§ ASSIGNMENT
In the records below, find each line holding the word "working" and copy it.

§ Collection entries

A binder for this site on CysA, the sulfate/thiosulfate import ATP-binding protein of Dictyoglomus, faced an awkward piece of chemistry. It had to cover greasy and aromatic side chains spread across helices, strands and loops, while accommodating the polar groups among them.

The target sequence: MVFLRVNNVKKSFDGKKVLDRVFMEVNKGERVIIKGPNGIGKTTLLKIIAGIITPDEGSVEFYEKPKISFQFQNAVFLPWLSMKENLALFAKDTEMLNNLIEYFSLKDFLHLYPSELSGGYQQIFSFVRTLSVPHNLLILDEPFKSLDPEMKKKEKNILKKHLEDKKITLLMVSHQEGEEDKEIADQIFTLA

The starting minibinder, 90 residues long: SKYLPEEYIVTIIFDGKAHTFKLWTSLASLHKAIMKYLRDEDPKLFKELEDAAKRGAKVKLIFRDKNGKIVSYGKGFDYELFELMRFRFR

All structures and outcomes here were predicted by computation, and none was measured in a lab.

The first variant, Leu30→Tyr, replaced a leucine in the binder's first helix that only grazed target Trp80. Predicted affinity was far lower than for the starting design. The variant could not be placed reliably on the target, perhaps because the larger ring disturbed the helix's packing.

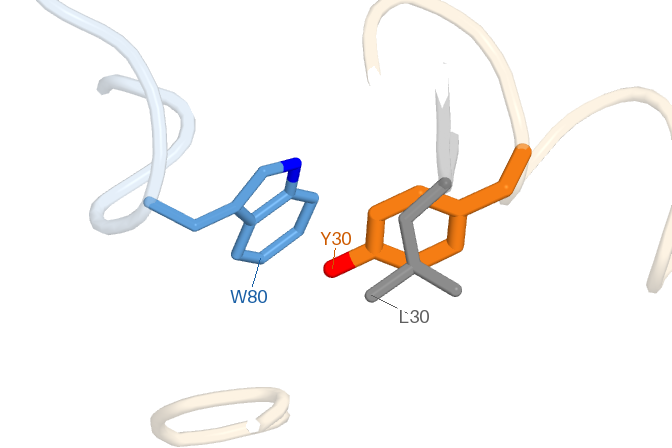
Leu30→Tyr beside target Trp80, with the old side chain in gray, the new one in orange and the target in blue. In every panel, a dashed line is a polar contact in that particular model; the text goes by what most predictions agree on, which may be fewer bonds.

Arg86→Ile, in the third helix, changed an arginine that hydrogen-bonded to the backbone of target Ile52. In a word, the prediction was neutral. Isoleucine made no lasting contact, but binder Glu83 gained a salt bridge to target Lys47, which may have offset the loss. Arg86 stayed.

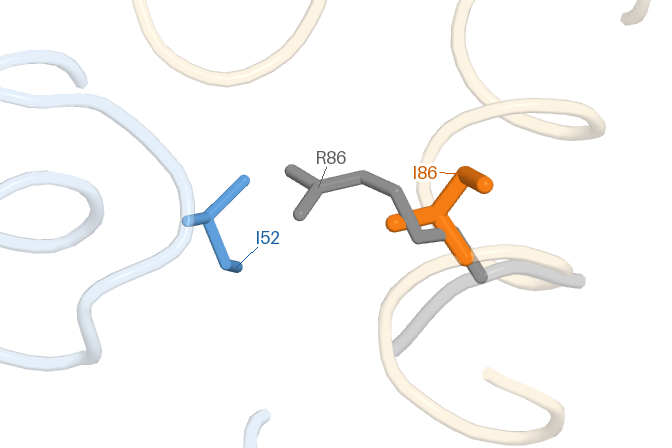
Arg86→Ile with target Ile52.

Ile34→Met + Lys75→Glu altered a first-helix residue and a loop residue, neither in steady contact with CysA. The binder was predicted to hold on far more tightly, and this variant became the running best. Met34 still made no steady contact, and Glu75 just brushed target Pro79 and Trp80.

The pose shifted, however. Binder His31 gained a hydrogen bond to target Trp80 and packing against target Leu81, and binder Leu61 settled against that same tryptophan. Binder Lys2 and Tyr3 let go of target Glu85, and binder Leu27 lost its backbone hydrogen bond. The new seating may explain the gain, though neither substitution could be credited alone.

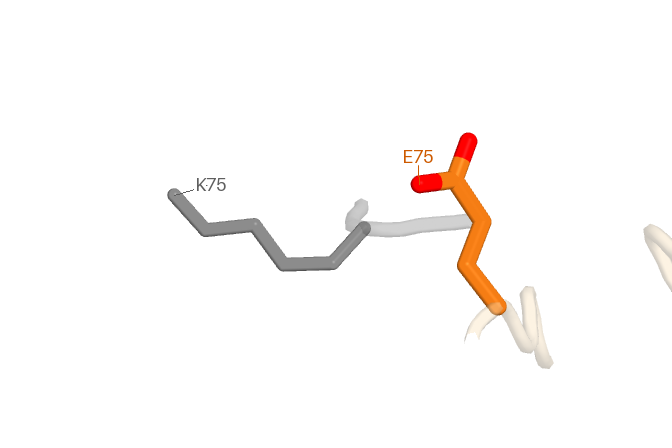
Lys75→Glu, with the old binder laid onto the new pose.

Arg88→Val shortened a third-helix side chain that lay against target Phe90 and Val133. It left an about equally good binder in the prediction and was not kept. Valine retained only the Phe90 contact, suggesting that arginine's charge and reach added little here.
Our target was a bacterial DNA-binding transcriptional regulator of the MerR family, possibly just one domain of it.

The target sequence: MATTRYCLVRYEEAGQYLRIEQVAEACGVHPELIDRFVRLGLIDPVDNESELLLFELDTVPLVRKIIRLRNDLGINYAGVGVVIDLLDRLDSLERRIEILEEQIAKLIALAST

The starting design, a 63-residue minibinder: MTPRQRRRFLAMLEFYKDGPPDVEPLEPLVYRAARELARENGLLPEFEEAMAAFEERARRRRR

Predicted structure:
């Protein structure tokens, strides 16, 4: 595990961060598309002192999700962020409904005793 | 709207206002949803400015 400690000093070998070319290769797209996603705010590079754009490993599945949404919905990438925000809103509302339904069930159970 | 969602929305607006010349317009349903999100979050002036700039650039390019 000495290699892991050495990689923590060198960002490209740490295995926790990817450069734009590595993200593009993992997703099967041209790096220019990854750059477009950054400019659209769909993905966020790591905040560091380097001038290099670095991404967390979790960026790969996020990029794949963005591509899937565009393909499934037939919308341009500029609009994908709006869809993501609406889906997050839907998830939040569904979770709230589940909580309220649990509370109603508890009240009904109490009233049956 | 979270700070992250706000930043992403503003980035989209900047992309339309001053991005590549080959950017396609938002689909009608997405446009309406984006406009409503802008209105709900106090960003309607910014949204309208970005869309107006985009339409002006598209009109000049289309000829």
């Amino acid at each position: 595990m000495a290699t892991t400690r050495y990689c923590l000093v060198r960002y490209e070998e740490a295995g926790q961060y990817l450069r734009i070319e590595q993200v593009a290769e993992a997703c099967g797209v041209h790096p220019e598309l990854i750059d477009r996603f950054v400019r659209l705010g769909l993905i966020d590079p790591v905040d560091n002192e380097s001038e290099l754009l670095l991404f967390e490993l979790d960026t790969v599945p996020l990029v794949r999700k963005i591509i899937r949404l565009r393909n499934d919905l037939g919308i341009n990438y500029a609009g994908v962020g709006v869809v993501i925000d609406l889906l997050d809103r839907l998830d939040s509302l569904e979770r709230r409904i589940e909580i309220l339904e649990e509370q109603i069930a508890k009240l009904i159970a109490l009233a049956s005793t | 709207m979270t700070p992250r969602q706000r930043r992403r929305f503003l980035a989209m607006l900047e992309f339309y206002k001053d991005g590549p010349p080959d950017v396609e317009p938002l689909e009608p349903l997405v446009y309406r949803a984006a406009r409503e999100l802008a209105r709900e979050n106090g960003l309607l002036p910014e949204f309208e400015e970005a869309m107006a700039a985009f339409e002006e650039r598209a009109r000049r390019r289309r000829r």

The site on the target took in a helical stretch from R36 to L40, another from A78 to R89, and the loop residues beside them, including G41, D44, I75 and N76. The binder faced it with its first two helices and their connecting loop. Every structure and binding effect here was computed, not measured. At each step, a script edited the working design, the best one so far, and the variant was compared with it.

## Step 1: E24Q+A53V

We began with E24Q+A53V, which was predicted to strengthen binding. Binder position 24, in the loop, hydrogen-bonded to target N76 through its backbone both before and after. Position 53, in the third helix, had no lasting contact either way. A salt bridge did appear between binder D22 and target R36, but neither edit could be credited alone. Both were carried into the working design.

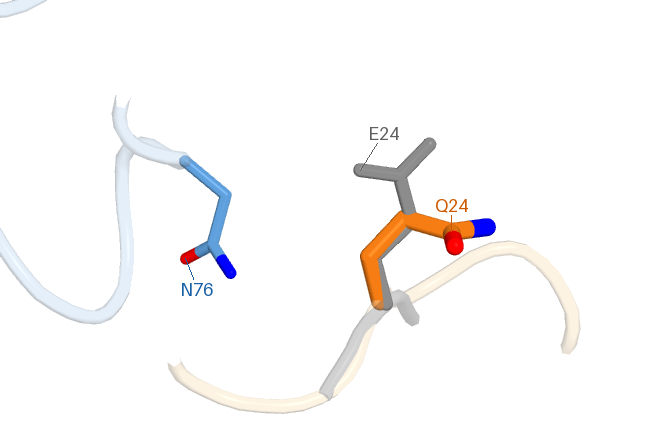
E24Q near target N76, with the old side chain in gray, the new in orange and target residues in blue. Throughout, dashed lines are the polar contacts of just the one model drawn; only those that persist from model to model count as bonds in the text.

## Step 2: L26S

§ EXPECTED ANSWER
The site on the target took in a helical stretch from R36 to L40, another from A78 to R89, and the loop residues beside them, including G41, D44, I75 and N76. The binder faced it with its first two helices and their connecting loop. Every structure and binding effect here was computed, not measured. At each step, a script edited the working design, the best one so far, and the variant was compared with it.
We began with E24Q+A53V, which was predicted to strengthen binding. Binder position 24, in the loop, hydrogen-bonded to target N76 through its backbone both before and after. Position 53, in the third helix, had no lasting contact either way. A salt bridge did appear between binder D22 and target R36, but neither edit could be credited alone. Both were carried into the working design.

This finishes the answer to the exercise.